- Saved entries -

☆ ☆ ☆ ☆

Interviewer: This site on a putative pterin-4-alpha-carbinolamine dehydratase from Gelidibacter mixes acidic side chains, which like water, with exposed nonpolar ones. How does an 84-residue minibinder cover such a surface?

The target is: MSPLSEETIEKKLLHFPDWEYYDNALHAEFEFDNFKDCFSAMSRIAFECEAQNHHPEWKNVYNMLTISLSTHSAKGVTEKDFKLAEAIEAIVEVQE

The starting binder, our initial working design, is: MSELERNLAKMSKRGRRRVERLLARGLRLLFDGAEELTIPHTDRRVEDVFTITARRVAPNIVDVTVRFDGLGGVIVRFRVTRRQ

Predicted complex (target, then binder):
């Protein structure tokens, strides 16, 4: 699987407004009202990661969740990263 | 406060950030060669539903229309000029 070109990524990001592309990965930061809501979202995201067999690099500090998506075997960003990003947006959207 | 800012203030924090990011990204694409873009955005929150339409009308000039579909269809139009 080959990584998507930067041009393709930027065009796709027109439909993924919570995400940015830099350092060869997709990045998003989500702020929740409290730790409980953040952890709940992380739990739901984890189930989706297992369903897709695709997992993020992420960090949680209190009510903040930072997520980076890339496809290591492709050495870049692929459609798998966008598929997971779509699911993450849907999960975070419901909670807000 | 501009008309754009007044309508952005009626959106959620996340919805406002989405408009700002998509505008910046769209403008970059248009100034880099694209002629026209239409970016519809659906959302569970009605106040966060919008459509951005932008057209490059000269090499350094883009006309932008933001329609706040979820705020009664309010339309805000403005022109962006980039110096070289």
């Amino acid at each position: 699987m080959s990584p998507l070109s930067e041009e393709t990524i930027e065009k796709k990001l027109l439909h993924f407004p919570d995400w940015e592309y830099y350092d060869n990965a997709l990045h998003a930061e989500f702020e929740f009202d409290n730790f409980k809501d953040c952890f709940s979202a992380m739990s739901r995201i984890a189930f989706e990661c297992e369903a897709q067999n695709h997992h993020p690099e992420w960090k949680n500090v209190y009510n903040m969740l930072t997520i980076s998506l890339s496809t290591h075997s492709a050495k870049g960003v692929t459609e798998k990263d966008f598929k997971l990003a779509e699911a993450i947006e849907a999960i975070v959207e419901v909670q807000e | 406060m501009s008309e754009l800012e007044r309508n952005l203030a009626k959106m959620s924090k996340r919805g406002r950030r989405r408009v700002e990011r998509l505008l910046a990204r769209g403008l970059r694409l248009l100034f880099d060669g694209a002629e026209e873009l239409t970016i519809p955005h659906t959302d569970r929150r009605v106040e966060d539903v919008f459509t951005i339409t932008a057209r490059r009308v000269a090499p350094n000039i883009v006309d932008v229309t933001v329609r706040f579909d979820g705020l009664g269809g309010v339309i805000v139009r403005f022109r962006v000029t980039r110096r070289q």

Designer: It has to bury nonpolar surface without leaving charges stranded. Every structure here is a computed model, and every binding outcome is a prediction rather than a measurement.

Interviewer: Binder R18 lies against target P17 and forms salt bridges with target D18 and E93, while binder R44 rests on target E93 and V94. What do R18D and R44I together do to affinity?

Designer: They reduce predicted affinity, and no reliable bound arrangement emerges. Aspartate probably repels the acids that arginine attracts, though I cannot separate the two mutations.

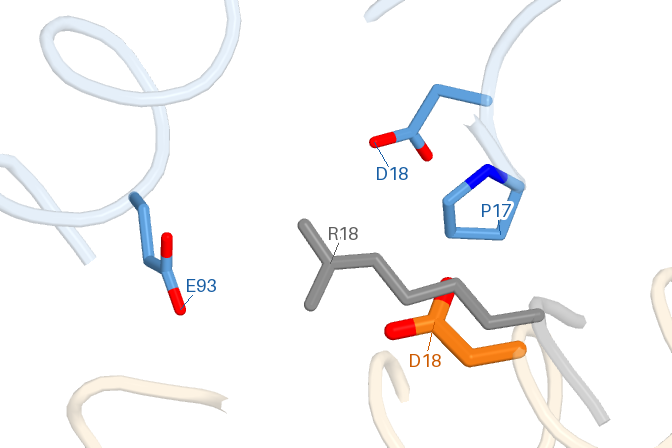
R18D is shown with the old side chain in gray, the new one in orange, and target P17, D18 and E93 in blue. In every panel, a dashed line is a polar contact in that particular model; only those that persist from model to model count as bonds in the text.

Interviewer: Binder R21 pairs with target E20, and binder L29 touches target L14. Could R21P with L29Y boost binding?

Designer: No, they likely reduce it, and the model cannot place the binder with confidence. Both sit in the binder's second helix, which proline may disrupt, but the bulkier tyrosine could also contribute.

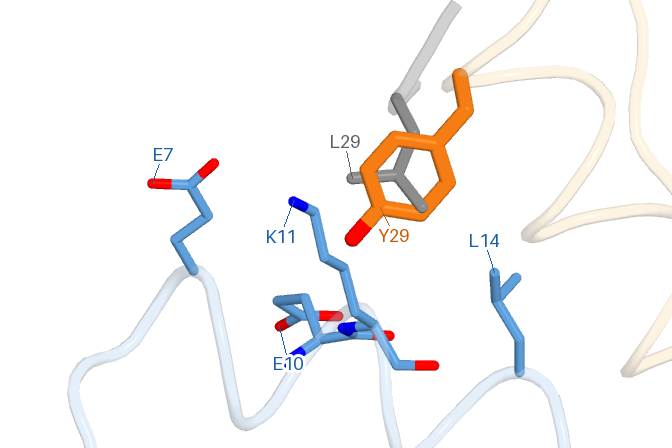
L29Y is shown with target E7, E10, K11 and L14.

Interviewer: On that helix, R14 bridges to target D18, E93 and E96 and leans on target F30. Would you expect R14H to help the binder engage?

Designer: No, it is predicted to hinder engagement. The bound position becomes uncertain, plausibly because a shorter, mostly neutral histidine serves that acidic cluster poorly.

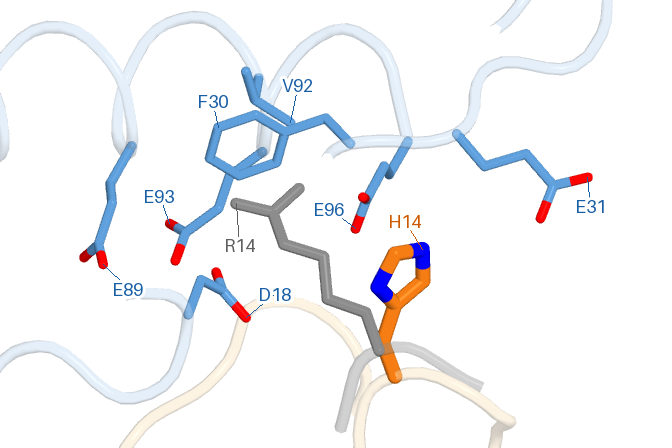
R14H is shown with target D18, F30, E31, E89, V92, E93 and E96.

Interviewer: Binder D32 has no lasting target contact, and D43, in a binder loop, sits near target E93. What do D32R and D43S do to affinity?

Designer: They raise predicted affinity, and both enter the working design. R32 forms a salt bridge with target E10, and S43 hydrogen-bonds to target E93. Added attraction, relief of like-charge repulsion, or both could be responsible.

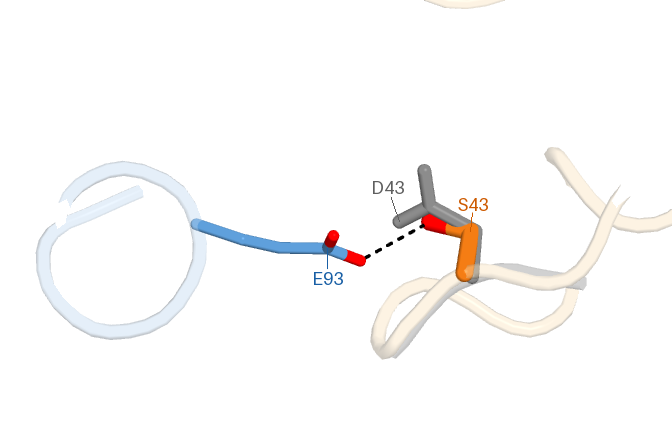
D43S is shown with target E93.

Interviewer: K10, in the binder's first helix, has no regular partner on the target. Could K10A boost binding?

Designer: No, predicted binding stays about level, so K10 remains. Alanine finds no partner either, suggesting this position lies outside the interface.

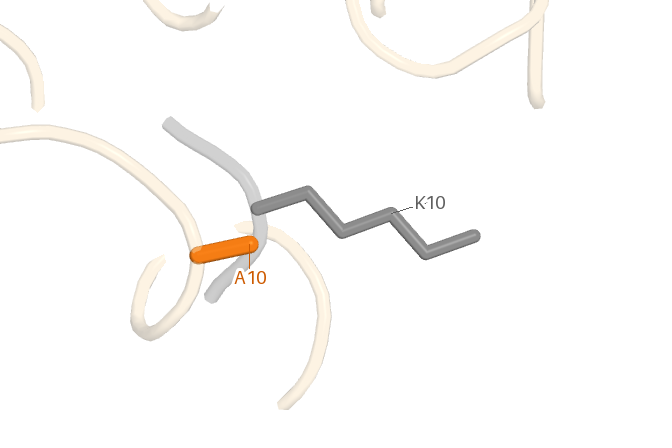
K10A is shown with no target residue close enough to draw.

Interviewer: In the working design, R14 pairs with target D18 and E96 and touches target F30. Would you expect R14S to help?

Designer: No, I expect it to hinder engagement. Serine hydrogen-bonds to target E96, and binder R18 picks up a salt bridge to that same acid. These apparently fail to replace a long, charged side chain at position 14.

☆ ☆ ☆ ☆

- Problem requirements -
Could the data above be copied out exactly, with no pictures kept?

- Exercise output -
Interviewer: This site on a putative pterin-4-alpha-carbinolamine dehydratase from Gelidibacter mixes acidic side chains, which like water, with exposed nonpolar ones. How does an 84-residue minibinder cover such a surface?

The target is: MSPLSEETIEKKLLHFPDWEYYDNALHAEFEFDNFKDCFSAMSRIAFECEAQNHHPEWKNVYNMLTISLSTHSAKGVTEKDFKLAEAIEAIVEVQE

The starting binder, our initial working design, is: MSELERNLAKMSKRGRRRVERLLARGLRLLFDGAEELTIPHTDRRVEDVFTITARRVAPNIVDVTVRFDGLGGVIVRFRVTRRQ

Predicted complex (target, then binder):
């Protein structure tokens, strides 16, 4: 699987407004009202990661969740990263 | 406060950030060669539903229309000029 070109990524990001592309990965930061809501979202995201067999690099500090998506075997960003990003947006959207 | 800012203030924090990011990204694409873009955005929150339409009308000039579909269809139009 080959990584998507930067041009393709930027065009796709027109439909993924919570995400940015830099350092060869997709990045998003989500702020929740409290730790409980953040952890709940992380739990739901984890189930989706297992369903897709695709997992993020992420960090949680209190009510903040930072997520980076890339496809290591492709050495870049692929459609798998966008598929997971779509699911993450849907999960975070419901909670807000 | 501009008309754009007044309508952005009626959106959620996340919805406002989405408009700002998509505008910046769209403008970059248009100034880099694209002629026209239409970016519809659906959302569970009605106040966060919008459509951005932008057209490059000269090499350094883009006309932008933001329609706040979820705020009664309010339309805000403005022109962006980039110096070289």
């Amino acid at each position: 699987m080959s990584p998507l070109s930067e041009e393709t990524i930027e065009k796709k990001l027109l439909h993924f407004p919570d995400w940015e592309y830099y350092d060869n990965a997709l990045h998003a930061e989500f702020e929740f009202d409290n730790f409980k809501d953040c952890f709940s979202a992380m739990s739901r995201i984890a189930f989706e990661c297992e369903a897709q067999n695709h997992h993020p690099e992420w960090k949680n500090v209190y009510n903040m969740l930072t997520i980076s998506l890339s496809t290591h075997s492709a050495k870049g960003v692929t459609e798998k990263d966008f598929k997971l990003a779509e699911a993450i947006e849907a999960i975070v959207e419901v909670q807000e | 406060m501009s008309e754009l800012e007044r309508n952005l203030a009626k959106m959620s924090k996340r919805g406002r950030r989405r408009v700002e990011r998509l505008l910046a990204r769209g403008l970059r694409l248009l100034f880099d060669g694209a002629e026209e873009l239409t970016i519809p955005h659906t959302d569970r929150r009605v106040e966060d539903v919008f459509t951005i339409t932008a057209r490059r009308v000269a090499p350094n000039i883009v006309d932008v229309t933001v329609r706040f579909d979820g705020l009664g269809g309010v339309i805000v139009r403005f022109r962006v000029t980039r110096r070289q």

Designer: It has to bury nonpolar surface without leaving charges stranded. Every structure here is a computed model, and every binding outcome is a prediction rather than a measurement.

Interviewer: Binder R18 lies against target P17 and forms salt bridges with target D18 and E93, while binder R44 rests on target E93 and V94. What do R18D and R44I together do to affinity?

Designer: They reduce predicted affinity, and no reliable bound arrangement emerges. Aspartate probably repels the acids that arginine attracts, though I cannot separate the two mutations.

R18D is shown with the old side chain in gray, the new one in orange, and target P17, D18 and E93 in blue. In every panel, a dashed line is a polar contact in that particular model; only those that persist from model to model count as bonds in the text.

Interviewer: Binder R21 pairs with target E20, and binder L29 touches target L14. Could R21P with L29Y boost binding?

Designer: No, they likely reduce it, and the model cannot place the binder with confidence. Both sit in the binder's second helix, which proline may disrupt, but the bulkier tyrosine could also contribute.

L29Y is shown with target E7, E10, K11 and L14.

Interviewer: On that helix, R14 bridges to target D18, E93 and E96 and leans on target F30. Would you expect R14H to help the binder engage?

Designer: No, it is predicted to hinder engagement. The bound position becomes uncertain, plausibly because a shorter, mostly neutral histidine serves that acidic cluster poorly.

R14H is shown with target D18, F30, E31, E89, V92, E93 and E96.

Interviewer: Binder D32 has no lasting target contact, and D43, in a binder loop, sits near target E93. What do D32R and D43S do to affinity?

Designer: They raise predicted affinity, and both enter the working design. R32 forms a salt bridge with target E10, and S43 hydrogen-bonds to target E93. Added attraction, relief of like-charge repulsion, or both could be responsible.

D43S is shown with target E93.

Interviewer: K10, in the binder's first helix, has no regular partner on the target. Could K10A boost binding?

Designer: No, predicted binding stays about level, so K10 remains. Alanine finds no partner either, suggesting this position lies outside the interface.

K10A is shown with no target residue close enough to draw.

Interviewer: In the working design, R14 pairs with target D18 and E96 and touches target F30. Would you expect R14S to help?

Designer: No, I expect it to hinder engagement. Serine hydrogen-bonds to target E96, and binder R18 picks up a salt bridge to that same acid. These apparently fail to replace a long, charged side chain at position 14.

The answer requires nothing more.